I do not remember even as a child spending 10 days with my brother and my Dad at one time. It did in a way remind me of some of the camping trips that we took as a child. In those cases we were all cramped in one place for a period of time and it would always rain. On this trip we were together 24 hours a day and it did rain as well. There were times that we all were tired of each other, I am sure but we also understood that this was something really special and a time that could never be repeated. My brother and I can both credit Dad with giving us the love for old cars. We grew up in a house where there was always something going on like taking 2 Nash Metropolitans and making one good one or the 1939 Buick that was purchased sight unseen and delivered while we were at Church.

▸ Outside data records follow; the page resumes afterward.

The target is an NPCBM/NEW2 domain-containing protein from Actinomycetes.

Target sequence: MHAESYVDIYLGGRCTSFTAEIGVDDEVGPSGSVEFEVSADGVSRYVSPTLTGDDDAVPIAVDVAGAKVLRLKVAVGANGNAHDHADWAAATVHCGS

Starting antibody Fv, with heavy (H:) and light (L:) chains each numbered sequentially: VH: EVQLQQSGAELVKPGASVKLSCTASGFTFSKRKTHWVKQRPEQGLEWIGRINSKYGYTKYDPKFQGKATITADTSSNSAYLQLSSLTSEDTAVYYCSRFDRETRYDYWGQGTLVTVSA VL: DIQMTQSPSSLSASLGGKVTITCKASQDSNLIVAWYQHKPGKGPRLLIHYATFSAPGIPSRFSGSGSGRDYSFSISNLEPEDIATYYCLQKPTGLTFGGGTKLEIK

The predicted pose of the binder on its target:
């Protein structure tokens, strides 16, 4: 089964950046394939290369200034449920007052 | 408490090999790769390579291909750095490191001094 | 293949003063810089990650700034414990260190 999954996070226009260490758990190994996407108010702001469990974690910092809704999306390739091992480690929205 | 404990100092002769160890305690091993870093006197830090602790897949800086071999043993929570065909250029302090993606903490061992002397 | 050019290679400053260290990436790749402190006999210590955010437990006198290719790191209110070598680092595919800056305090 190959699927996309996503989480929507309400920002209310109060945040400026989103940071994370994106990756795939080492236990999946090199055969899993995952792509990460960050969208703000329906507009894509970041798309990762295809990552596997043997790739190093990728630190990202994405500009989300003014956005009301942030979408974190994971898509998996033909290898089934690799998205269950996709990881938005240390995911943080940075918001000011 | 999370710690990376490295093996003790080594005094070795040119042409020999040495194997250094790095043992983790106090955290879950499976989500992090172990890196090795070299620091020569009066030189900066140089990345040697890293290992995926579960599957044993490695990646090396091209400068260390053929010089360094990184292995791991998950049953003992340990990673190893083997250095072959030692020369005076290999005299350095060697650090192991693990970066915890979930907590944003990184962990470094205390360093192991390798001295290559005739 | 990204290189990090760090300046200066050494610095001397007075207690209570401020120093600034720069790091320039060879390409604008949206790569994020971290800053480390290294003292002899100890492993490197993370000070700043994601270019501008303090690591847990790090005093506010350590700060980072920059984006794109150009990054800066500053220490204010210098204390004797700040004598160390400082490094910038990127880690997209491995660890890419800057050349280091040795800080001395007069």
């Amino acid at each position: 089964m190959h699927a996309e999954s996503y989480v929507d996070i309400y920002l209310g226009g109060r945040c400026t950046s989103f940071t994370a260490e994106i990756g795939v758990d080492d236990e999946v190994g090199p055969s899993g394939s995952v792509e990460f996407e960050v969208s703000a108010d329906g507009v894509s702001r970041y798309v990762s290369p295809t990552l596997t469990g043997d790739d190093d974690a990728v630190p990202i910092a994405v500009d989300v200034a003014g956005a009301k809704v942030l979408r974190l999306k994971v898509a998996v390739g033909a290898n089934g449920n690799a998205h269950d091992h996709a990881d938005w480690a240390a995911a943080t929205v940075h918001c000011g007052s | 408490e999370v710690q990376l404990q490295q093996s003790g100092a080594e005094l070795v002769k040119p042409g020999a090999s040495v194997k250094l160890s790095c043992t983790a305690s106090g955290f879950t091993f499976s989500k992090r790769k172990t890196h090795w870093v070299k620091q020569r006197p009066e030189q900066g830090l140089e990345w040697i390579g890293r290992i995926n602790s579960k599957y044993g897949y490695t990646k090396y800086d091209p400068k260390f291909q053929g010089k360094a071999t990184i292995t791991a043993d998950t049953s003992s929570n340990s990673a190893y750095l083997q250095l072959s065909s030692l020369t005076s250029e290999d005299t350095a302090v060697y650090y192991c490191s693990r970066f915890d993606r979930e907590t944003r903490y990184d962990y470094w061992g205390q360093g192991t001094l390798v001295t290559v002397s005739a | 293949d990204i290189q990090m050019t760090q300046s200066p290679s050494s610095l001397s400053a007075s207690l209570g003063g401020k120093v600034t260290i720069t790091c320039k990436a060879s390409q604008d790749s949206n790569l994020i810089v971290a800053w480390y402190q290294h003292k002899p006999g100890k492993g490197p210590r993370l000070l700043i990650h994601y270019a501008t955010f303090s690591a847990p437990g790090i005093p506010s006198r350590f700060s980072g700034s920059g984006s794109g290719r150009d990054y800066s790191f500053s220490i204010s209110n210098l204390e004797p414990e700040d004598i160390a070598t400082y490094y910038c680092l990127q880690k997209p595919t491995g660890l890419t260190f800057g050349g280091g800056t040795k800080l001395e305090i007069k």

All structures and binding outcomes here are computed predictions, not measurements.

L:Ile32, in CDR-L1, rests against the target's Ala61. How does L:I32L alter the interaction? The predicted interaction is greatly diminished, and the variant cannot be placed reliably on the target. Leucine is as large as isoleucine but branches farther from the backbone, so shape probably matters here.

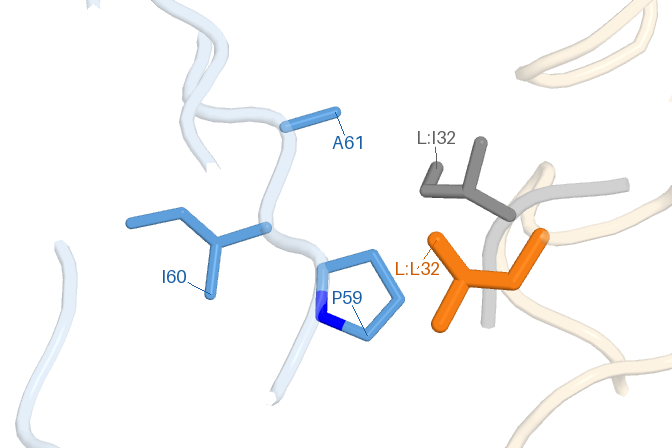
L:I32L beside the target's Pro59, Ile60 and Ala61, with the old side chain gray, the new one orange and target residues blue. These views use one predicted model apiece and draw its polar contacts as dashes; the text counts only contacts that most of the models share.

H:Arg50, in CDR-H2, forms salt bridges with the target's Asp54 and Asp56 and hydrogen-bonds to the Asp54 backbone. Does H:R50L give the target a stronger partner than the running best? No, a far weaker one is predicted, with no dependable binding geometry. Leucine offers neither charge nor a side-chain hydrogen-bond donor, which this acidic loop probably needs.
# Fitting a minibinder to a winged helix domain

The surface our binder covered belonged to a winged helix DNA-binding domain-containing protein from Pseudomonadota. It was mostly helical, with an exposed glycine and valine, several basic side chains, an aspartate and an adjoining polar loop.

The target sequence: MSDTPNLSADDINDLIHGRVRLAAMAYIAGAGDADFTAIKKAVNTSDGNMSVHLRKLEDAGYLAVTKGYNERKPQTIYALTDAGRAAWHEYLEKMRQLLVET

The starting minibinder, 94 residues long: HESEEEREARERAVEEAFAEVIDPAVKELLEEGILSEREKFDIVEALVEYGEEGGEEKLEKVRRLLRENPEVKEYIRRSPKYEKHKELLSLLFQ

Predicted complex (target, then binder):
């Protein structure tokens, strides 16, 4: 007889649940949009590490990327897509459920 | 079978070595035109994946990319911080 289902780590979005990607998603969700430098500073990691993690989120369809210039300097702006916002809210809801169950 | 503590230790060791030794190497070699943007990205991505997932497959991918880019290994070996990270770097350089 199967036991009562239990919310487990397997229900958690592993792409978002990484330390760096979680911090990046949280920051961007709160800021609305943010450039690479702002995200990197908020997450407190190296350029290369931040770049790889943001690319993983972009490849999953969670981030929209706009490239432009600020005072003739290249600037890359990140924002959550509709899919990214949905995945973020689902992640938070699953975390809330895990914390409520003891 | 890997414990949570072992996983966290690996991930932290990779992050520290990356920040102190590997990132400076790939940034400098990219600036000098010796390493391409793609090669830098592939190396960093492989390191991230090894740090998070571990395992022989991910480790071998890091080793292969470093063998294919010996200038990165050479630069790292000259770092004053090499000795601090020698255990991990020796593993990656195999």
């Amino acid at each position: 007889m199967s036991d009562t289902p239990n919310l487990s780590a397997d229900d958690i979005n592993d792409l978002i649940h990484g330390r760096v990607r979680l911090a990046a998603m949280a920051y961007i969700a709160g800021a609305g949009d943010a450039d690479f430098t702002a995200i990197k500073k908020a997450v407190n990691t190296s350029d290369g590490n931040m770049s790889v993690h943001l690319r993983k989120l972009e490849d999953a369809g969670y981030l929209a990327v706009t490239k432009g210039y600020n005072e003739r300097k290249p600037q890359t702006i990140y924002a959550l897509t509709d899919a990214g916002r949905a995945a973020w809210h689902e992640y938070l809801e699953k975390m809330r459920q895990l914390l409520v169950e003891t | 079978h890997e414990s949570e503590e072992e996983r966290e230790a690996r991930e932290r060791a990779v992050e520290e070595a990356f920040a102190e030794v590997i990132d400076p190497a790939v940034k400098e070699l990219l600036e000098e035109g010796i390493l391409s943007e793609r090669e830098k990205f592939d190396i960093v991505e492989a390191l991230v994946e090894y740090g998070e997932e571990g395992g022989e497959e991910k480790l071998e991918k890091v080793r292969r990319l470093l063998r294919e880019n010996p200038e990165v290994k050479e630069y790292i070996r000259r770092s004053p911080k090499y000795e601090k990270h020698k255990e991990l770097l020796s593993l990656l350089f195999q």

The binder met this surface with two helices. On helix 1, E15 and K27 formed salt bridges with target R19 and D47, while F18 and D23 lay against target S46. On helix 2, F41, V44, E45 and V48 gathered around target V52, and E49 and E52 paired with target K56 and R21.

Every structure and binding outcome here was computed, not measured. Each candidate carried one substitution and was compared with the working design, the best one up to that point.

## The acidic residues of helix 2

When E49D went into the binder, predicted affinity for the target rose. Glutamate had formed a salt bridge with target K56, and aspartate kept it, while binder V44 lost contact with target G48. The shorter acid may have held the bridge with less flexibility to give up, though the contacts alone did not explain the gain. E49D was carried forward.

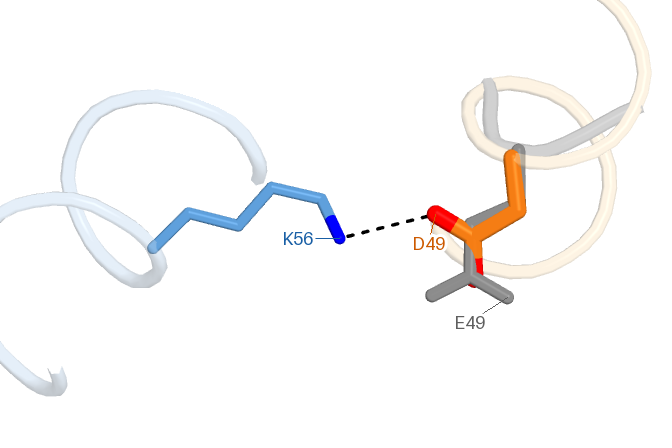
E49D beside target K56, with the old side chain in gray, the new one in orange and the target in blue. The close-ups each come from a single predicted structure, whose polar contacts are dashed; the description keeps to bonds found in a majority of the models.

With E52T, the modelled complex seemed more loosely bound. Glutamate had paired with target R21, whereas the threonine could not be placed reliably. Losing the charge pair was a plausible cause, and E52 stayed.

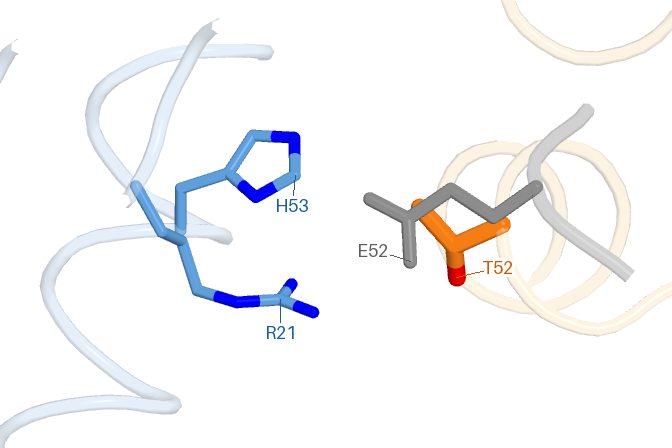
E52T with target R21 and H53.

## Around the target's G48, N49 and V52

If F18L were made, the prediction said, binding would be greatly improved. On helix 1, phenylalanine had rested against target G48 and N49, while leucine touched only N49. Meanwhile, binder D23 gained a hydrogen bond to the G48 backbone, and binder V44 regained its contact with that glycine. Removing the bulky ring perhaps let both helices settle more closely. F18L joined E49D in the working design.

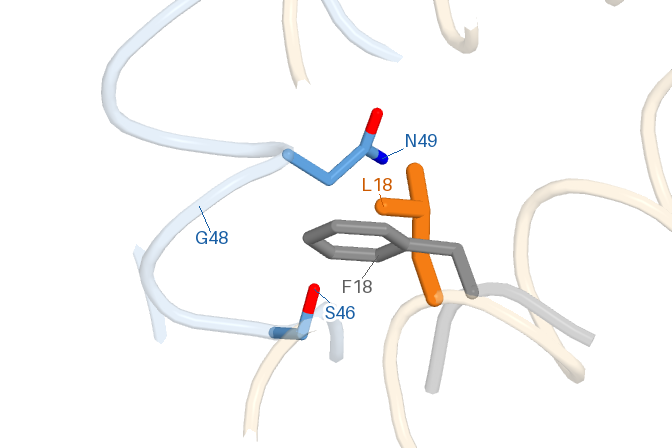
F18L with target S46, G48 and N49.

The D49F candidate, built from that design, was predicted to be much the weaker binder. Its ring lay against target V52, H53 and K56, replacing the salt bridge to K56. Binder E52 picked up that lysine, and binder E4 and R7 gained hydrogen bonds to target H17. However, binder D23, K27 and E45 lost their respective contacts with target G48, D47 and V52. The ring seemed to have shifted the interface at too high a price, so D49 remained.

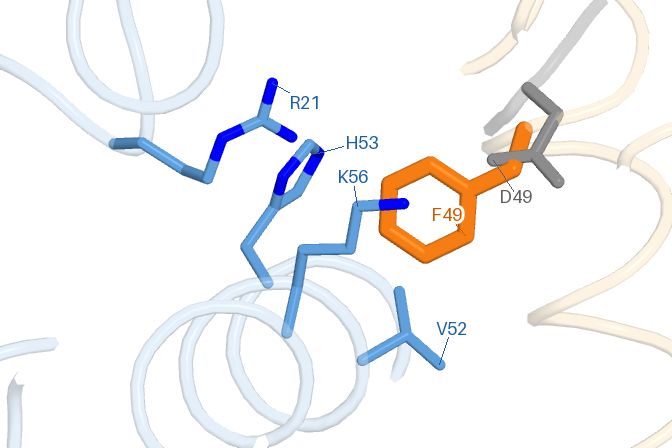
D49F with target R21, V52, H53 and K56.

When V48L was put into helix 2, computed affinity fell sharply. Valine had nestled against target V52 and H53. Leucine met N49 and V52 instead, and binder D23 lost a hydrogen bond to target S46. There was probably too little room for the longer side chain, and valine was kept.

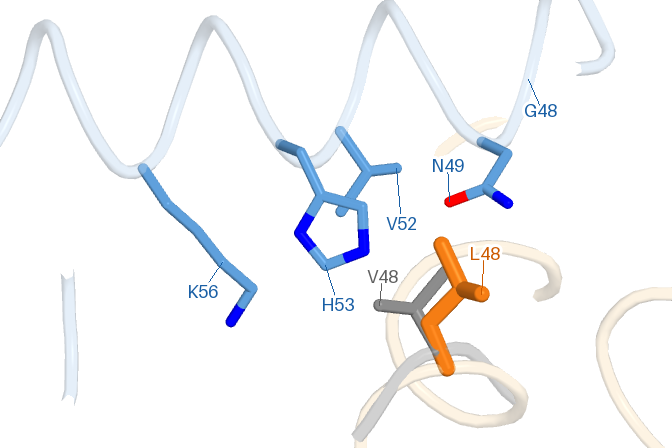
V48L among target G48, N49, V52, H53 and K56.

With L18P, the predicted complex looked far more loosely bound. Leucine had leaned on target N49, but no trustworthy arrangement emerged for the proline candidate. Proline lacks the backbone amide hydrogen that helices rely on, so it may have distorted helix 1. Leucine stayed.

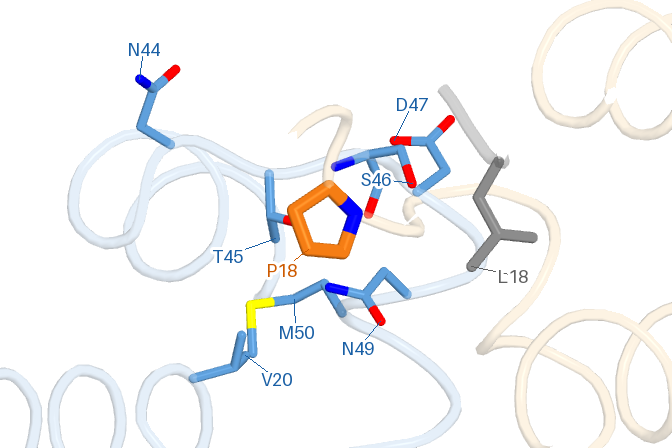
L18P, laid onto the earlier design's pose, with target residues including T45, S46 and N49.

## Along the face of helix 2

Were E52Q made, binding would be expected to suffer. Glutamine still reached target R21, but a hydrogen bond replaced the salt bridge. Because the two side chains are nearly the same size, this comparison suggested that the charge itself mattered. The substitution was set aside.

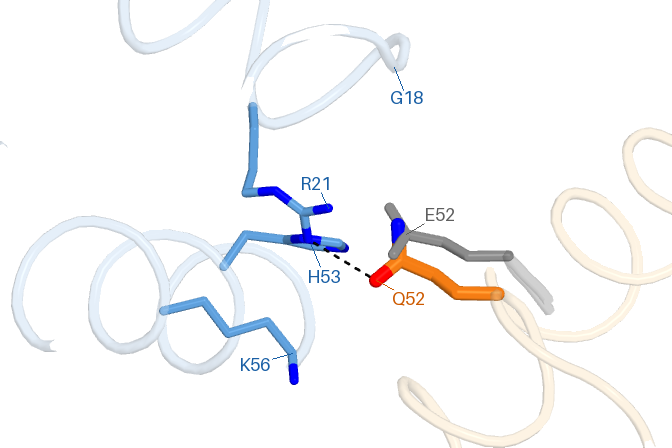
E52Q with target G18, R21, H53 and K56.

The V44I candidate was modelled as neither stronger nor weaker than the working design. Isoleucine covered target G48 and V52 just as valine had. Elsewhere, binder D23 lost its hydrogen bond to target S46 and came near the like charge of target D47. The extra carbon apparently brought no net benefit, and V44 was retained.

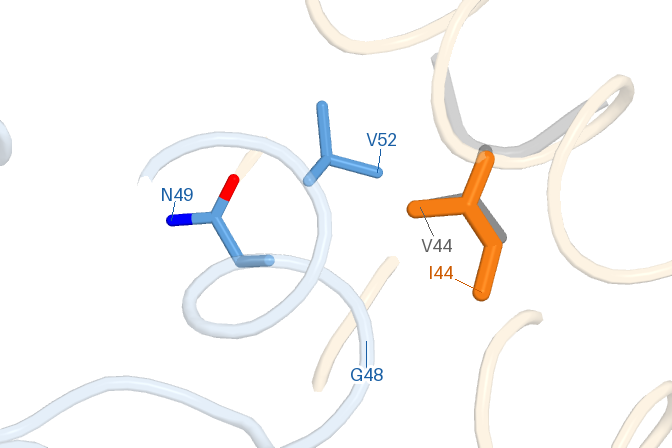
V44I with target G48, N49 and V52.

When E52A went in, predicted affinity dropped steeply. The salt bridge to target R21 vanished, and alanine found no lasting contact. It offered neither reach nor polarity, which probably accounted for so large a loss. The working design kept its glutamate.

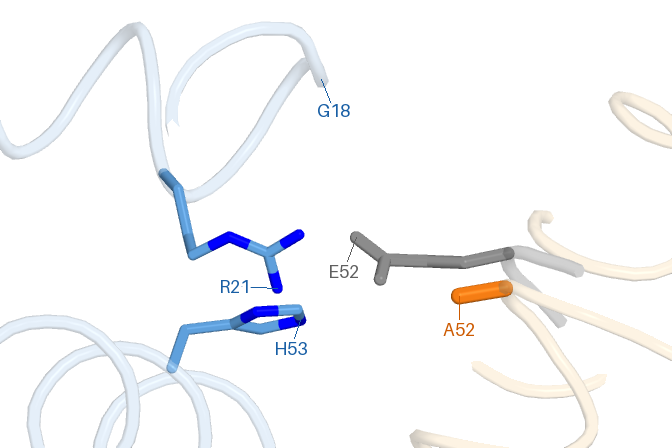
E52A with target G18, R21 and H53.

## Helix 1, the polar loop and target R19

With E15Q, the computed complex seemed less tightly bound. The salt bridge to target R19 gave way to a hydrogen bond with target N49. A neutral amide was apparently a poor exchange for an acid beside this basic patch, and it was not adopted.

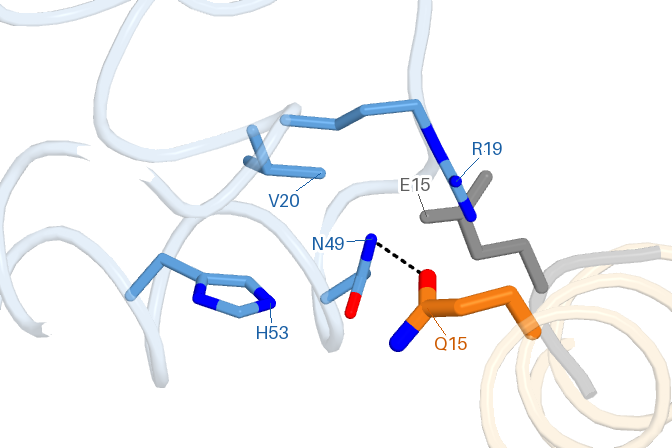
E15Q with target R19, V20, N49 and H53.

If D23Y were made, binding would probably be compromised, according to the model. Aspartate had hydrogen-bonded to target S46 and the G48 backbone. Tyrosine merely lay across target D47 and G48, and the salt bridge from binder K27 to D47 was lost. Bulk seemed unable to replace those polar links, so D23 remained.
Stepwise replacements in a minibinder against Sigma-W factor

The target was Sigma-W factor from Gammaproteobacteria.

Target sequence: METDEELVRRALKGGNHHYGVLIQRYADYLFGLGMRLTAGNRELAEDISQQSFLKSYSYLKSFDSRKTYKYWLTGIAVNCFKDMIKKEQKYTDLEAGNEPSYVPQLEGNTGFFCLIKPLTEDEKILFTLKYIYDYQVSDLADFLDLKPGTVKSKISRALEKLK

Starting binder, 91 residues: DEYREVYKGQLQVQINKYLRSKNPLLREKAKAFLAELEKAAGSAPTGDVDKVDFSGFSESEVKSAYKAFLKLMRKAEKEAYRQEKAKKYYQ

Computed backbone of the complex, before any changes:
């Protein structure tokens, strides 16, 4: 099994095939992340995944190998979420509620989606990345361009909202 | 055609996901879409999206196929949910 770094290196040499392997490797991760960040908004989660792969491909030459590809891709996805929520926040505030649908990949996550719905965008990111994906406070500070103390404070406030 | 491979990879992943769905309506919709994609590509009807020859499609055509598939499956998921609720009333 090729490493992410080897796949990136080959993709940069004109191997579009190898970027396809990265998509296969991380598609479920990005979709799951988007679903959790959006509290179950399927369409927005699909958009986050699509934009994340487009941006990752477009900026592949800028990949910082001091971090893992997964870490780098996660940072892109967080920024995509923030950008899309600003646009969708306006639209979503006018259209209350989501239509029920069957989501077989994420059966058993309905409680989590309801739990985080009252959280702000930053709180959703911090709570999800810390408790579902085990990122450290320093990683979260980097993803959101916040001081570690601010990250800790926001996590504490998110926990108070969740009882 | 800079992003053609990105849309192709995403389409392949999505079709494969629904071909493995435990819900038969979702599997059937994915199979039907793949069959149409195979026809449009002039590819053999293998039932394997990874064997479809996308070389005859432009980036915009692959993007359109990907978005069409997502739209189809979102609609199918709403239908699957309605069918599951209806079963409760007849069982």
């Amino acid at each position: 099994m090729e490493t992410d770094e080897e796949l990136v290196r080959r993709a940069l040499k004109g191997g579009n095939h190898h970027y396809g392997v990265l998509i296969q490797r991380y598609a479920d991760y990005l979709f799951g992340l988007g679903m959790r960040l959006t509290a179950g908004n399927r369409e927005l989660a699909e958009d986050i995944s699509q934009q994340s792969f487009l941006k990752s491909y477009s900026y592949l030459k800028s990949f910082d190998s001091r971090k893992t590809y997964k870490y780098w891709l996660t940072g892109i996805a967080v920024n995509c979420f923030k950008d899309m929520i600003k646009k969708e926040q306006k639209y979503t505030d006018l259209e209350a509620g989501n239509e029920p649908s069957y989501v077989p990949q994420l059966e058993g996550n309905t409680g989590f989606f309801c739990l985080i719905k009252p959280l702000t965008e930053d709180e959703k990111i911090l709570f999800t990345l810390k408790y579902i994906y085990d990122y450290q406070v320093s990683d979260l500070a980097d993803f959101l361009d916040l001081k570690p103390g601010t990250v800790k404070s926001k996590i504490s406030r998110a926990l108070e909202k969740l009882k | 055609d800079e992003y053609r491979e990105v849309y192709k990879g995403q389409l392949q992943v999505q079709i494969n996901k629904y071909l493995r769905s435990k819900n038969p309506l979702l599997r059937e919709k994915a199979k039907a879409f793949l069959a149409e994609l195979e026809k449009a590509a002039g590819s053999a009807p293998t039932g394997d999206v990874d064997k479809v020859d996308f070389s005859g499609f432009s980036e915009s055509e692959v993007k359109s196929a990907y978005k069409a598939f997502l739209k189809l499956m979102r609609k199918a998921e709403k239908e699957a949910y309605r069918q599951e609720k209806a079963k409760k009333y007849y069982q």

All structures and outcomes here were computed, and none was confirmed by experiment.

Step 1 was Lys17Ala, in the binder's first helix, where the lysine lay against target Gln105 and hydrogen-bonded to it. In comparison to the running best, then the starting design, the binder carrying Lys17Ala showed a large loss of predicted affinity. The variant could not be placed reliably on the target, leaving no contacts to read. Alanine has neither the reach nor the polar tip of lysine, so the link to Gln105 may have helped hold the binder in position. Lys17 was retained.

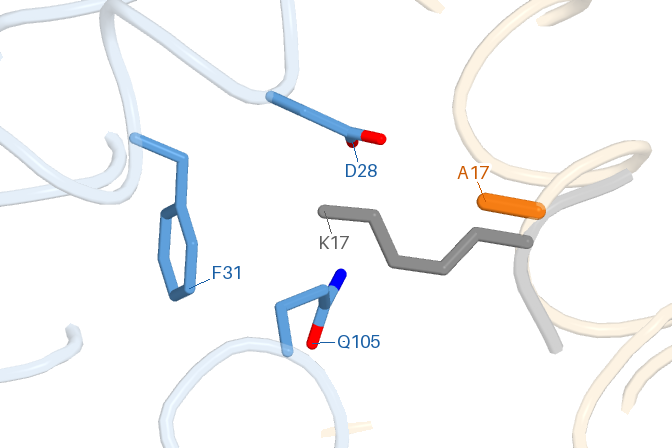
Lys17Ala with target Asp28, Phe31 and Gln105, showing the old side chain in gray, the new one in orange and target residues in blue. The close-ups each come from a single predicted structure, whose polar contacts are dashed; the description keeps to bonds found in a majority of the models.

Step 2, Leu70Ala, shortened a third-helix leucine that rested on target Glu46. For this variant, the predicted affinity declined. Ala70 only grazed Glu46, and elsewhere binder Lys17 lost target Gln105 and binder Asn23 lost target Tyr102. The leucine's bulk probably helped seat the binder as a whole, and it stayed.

It was so bad that they wanted to dump it and go before Dad could get his money back. There was the Model A Ford that Dad and George Hall bought that was driven home with no brakes and the Kaiser that was hauled away by the junk dealer only to have the engine fall out in the yard. We owned many old $100.00 dollar cars when I was young and to see those same type cars on this trip that were now worth thousands was quite interesting.

Final result. When you can take 2 cars ,( one 56 years old and the other 73 years old), on a trip for 10 days, cover nearly 3000 miles and successfully arrive back at home with no wrecker bills. That has to be considered a success!